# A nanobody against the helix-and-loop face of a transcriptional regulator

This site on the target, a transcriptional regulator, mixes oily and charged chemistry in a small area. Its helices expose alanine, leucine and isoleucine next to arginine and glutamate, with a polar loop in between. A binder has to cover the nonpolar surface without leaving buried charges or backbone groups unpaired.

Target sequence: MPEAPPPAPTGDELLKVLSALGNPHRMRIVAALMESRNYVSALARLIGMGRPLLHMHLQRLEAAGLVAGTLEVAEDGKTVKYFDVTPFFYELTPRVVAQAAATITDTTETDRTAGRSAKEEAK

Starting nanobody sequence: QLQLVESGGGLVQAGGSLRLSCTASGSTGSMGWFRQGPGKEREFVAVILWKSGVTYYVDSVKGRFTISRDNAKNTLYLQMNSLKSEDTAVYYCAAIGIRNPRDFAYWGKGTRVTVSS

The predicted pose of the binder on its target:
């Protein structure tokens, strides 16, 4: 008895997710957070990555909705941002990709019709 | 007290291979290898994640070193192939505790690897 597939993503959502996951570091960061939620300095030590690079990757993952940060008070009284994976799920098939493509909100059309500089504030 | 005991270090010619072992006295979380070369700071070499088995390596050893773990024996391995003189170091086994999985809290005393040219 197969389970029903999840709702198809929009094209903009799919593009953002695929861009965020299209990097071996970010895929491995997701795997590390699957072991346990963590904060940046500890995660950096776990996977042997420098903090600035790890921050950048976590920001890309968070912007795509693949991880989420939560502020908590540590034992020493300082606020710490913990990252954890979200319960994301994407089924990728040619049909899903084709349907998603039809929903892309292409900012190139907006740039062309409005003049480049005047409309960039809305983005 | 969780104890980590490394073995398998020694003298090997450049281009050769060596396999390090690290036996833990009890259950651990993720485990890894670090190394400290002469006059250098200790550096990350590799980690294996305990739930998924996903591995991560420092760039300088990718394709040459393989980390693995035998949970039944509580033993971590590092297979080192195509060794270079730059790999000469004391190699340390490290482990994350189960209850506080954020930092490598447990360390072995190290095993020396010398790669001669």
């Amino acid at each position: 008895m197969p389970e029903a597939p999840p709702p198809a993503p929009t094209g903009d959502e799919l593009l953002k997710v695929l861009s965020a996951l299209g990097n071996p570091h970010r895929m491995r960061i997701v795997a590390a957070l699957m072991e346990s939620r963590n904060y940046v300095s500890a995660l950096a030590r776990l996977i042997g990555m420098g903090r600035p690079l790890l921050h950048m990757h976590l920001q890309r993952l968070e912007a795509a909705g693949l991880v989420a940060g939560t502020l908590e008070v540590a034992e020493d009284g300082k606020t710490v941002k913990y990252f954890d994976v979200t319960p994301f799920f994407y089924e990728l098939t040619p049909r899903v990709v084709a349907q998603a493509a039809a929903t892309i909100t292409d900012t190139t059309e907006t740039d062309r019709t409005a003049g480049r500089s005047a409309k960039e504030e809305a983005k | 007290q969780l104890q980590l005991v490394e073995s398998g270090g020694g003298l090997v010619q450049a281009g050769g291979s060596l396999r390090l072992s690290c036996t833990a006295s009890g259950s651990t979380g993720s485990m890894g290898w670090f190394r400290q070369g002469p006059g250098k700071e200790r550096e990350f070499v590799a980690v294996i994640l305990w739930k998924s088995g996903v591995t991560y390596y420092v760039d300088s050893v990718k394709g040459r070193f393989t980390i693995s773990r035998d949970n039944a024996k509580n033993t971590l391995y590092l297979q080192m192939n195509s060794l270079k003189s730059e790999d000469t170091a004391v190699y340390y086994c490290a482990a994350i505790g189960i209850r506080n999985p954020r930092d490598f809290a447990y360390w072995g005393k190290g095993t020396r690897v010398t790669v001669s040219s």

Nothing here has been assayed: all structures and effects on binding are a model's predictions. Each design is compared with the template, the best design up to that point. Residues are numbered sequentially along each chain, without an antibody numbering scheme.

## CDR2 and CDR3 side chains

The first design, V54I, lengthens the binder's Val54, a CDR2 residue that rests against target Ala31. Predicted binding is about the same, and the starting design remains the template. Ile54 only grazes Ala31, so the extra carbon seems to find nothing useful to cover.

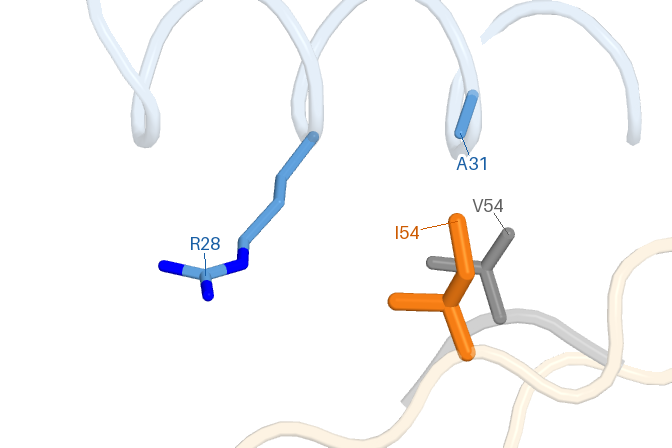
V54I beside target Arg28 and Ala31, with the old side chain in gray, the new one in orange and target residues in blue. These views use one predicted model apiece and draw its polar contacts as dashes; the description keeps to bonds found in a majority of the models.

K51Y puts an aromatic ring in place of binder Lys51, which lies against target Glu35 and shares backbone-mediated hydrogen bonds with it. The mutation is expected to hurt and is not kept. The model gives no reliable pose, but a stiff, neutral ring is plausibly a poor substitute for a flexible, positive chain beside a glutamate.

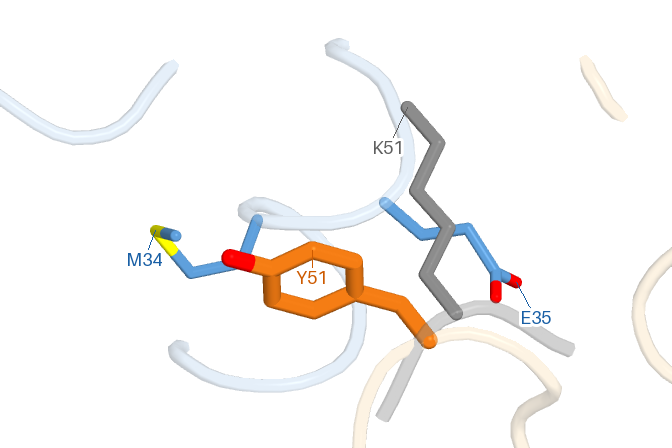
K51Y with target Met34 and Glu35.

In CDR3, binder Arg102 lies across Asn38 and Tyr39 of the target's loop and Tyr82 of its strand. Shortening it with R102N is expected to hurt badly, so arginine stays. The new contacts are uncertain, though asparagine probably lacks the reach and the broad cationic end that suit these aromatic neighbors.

━━━━━━━━━━

Task requirements: Find out how many lines in the listing contain the string "that". Give the number alone.

Exercise result: 3